[Material to process Boundary: Start]

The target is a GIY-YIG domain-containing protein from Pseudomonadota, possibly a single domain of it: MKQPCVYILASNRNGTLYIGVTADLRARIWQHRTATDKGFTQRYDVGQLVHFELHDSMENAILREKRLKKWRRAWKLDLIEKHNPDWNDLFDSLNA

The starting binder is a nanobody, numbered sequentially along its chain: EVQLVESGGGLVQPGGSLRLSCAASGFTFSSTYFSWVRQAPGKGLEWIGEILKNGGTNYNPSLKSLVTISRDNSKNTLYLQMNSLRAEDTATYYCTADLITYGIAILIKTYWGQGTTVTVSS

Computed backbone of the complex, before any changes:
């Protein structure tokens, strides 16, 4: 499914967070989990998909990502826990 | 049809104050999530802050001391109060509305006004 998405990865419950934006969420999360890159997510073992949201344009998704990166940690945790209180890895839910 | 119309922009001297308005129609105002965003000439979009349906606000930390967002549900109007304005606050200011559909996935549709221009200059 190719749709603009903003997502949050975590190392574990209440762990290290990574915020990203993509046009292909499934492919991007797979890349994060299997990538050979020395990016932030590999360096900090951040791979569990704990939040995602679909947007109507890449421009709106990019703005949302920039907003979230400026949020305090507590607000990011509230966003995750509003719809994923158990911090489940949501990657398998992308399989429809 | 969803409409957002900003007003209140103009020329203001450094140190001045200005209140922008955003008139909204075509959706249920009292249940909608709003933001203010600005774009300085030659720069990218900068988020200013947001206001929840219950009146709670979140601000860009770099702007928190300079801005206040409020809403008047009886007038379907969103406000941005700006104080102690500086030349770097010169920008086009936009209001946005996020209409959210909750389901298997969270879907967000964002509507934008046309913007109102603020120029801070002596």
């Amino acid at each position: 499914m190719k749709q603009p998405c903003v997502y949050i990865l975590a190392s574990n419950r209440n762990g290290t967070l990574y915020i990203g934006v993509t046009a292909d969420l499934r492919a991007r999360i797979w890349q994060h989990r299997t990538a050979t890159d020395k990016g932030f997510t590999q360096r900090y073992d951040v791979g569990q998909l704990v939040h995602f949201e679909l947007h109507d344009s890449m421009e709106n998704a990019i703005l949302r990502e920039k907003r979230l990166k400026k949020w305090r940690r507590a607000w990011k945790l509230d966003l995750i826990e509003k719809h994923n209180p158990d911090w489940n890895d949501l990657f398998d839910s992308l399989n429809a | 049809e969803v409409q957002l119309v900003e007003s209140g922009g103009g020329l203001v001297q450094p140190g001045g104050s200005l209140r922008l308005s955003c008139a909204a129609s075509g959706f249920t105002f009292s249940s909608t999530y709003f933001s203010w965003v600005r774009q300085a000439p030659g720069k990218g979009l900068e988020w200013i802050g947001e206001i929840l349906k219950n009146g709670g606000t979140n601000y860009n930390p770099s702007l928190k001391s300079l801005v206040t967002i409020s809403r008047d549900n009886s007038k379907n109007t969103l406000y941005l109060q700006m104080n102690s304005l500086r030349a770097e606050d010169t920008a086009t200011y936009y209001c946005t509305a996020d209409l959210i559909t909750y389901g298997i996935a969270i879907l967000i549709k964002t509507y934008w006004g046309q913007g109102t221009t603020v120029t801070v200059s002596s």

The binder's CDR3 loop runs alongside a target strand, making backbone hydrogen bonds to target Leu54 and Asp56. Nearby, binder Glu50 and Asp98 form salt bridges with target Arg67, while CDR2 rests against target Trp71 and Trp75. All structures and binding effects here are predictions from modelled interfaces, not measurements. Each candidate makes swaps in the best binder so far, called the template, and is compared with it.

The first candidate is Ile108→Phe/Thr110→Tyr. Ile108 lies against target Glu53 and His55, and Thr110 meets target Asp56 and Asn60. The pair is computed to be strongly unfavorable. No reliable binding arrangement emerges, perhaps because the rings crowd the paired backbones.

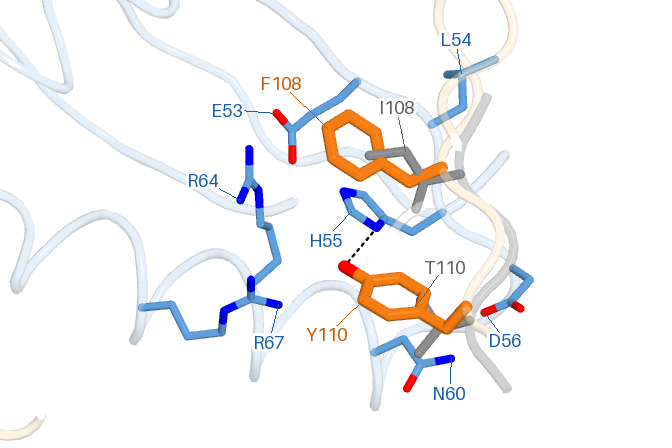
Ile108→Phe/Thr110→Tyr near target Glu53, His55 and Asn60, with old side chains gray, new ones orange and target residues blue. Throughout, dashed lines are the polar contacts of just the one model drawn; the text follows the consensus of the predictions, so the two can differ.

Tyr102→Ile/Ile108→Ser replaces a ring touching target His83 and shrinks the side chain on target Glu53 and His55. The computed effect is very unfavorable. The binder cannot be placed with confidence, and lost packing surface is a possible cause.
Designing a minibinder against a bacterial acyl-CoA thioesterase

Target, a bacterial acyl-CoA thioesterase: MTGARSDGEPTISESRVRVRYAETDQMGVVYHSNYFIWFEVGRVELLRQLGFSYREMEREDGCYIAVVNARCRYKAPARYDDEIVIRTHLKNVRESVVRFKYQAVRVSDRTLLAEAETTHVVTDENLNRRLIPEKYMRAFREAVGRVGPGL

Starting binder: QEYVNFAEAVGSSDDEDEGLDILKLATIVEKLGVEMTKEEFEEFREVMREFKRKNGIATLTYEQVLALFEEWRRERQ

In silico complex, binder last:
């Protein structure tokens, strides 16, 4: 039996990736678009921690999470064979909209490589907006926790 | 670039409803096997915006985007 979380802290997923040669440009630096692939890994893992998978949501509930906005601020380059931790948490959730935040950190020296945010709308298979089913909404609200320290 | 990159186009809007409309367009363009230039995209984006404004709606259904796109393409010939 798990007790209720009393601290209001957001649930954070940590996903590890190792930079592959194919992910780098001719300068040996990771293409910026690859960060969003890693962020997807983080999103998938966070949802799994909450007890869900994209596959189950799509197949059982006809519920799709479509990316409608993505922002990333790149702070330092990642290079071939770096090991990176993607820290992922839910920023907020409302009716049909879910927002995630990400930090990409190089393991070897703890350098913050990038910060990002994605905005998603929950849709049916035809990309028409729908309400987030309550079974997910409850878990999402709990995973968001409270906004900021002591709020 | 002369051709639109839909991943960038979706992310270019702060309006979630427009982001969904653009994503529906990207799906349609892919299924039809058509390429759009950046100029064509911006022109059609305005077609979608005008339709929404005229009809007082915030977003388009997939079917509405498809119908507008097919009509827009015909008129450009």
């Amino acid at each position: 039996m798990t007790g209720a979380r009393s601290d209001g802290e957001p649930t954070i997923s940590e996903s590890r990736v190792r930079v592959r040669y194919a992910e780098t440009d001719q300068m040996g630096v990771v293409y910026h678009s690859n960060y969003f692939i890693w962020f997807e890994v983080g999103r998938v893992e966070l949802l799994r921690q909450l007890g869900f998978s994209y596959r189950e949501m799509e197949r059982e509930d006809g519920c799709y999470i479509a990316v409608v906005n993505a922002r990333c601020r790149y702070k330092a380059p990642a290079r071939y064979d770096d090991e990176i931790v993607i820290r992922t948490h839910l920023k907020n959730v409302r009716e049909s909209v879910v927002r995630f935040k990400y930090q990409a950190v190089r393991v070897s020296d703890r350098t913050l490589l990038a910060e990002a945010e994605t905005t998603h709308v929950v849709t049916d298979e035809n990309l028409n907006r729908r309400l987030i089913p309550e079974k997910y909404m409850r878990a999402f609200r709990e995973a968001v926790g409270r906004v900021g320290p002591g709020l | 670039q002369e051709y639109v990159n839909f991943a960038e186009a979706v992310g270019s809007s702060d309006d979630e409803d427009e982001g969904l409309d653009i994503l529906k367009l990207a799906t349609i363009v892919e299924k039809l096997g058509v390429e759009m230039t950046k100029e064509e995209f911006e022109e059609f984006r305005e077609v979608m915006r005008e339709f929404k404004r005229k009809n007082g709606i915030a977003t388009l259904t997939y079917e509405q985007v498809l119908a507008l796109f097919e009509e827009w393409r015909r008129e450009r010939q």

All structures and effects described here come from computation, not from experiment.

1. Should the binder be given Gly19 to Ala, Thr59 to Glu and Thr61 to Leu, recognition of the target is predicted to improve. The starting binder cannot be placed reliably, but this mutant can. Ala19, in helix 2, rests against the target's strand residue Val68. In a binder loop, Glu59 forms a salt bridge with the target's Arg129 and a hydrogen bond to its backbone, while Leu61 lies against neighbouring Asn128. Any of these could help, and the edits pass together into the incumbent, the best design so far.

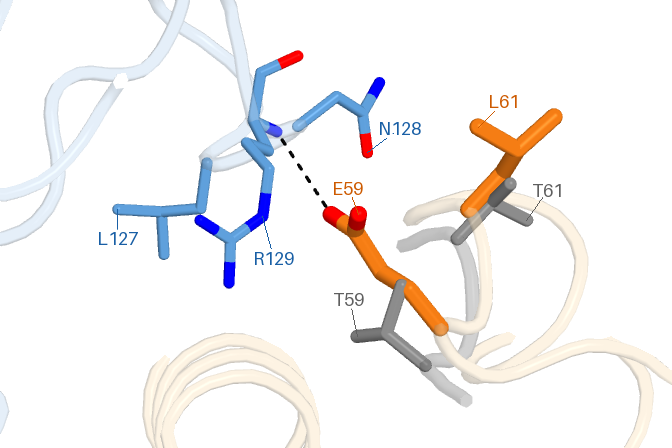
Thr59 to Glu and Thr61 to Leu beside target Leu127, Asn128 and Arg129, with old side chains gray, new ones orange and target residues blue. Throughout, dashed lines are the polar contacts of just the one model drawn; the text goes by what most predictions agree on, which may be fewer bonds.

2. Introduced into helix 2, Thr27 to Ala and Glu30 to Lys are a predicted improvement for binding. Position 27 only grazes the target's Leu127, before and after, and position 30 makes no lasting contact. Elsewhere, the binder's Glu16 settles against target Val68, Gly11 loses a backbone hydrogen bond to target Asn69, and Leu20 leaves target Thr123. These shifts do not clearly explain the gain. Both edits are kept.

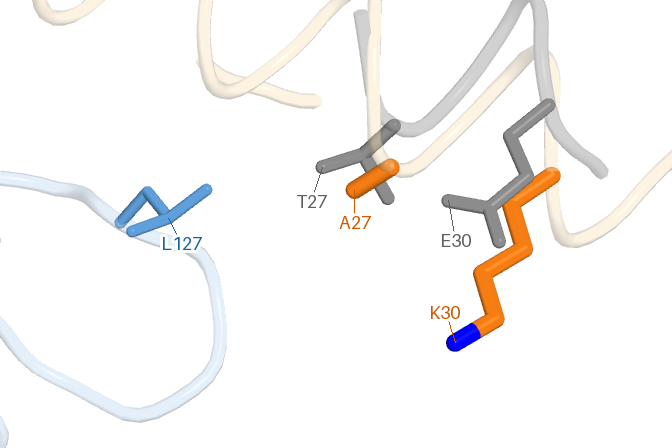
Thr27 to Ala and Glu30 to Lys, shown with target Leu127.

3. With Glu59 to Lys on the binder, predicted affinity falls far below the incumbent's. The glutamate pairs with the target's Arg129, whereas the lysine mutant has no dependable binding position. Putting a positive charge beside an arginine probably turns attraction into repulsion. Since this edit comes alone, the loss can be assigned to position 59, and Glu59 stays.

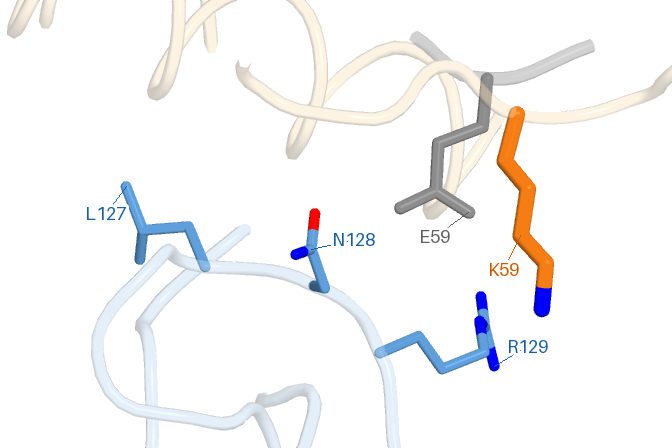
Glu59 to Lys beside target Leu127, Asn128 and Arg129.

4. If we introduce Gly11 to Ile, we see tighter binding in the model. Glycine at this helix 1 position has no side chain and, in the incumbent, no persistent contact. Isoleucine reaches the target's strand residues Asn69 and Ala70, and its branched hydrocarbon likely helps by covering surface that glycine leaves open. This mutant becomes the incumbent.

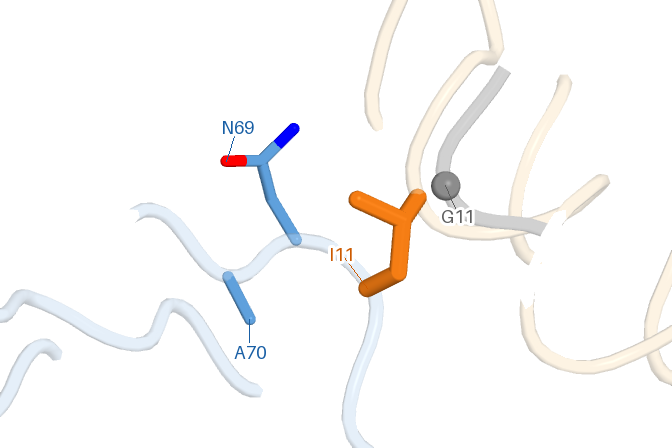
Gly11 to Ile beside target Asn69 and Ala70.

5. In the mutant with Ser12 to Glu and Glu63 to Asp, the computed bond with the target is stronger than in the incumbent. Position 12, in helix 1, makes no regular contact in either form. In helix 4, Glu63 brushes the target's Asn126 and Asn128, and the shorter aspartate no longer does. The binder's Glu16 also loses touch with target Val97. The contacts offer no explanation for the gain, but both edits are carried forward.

[Material to process Boundary: End]

▶ Directions: For this exercise, return every line from the data that holds the string "orange".

▶ Finished exercise:
Ile108→Phe/Thr110→Tyr near target Glu53, His55 and Asn60, with old side chains gray, new ones orange and target residues blue. Throughout, dashed lines are the polar contacts of just the one model drawn; the text follows the consensus of the predictions, so the two can differ.
Thr59 to Glu and Thr61 to Leu beside target Leu127, Asn128 and Arg129, with old side chains gray, new ones orange and target residues blue. Throughout, dashed lines are the polar contacts of just the one model drawn; the text goes by what most predictions agree on, which may be fewer bonds.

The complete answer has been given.